Starting my corporate career as an industrial engineer working on the manufacturing line of a GE plant in Middle America, I could have sworn then that nothing happened if someone didn’t make something. I quickly learned, however, that a person or a business can make anything it wants, at whatever quality level it chooses, and price it however it sees fit. But there is simply no guarantee that it will sell. And if it doesn’t sell, then there is no business . . . period.
After a few years of working on the line, I decided to continue my education and was accepted into Harvard Business School’s MBA program. Over the next years, I rubbed shoulders with the global business elite and the who’s who of management academia, including the likes of Michael Porter. The interesting thing was, though, that while we spent a lot of time learning about strategy, leadership, and even marketing, neither sales nor sales management was ever discussed.
It wasn’t until I went back to corporate America as a marketing manager in a medical equipment business that I began to realize that sales was likely the most important function never taught in business school.
In my new role, I noticed a great deal of management time and financial investment being devoted to managing our customers’ increasingly professionalized purchasing function.

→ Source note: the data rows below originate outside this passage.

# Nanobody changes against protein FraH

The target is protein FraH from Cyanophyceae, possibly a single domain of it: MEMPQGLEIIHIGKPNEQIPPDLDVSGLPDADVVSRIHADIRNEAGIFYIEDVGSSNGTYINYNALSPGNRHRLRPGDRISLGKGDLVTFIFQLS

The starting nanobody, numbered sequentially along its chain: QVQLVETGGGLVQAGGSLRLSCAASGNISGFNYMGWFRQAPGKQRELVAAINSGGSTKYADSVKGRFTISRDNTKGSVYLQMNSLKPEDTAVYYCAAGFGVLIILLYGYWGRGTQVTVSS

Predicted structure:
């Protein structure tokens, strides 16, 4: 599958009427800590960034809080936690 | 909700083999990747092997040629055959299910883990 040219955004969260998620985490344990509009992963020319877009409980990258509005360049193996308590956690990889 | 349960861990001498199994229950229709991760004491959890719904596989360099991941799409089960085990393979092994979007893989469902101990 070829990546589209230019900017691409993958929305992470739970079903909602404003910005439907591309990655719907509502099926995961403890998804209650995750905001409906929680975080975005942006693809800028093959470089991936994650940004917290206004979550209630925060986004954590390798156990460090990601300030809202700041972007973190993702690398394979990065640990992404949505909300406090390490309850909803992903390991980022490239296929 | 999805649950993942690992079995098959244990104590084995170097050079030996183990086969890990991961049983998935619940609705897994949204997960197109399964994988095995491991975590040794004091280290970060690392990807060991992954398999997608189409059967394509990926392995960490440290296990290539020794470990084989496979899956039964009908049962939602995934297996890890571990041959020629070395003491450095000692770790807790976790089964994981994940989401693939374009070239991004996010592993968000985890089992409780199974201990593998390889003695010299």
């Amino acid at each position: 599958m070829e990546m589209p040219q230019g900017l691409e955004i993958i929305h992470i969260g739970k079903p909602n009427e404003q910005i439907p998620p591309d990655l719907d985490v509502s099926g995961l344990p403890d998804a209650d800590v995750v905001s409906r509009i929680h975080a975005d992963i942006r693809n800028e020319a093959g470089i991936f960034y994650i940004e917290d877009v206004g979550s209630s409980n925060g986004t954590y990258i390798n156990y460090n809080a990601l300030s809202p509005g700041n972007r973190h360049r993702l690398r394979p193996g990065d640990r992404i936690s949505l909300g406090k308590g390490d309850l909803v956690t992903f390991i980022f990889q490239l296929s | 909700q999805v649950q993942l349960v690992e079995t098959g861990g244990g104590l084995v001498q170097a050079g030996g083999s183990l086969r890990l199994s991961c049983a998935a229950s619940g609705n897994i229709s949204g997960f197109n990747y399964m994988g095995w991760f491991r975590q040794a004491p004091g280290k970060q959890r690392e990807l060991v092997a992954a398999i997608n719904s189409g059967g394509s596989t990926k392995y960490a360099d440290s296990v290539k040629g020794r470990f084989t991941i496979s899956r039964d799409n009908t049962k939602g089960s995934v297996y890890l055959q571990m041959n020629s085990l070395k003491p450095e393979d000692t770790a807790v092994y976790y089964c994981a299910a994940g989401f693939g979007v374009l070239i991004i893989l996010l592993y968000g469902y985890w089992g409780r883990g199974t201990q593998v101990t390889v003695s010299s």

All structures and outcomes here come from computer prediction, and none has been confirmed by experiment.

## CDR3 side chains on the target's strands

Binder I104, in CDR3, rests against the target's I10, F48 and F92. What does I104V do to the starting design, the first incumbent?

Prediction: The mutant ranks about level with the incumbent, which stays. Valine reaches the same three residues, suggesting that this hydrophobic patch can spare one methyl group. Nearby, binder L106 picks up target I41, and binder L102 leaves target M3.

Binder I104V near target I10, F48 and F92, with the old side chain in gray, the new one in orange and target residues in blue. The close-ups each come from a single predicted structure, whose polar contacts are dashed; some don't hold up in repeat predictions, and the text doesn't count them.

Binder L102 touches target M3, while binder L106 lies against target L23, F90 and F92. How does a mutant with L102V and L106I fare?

From better selling techniques that refocused our sales force’s efforts from feature/benefit-based to value-based selling, all the way through significant investments in sales automation technology, the amount of energy and resources being pumped into better selling was hard to miss.
Even so, only a few teams and individuals met their increasingly challenging goals. Even fewer exceeded them. One thing, however, was common among those individuals and teams that were consistent top performers: They were led by a remarkable sales manager. The old adage noting that there are indeed no bad soldiers, only bad officers, began to prove itself over and over, every year that I observed what made top performance in sales happen.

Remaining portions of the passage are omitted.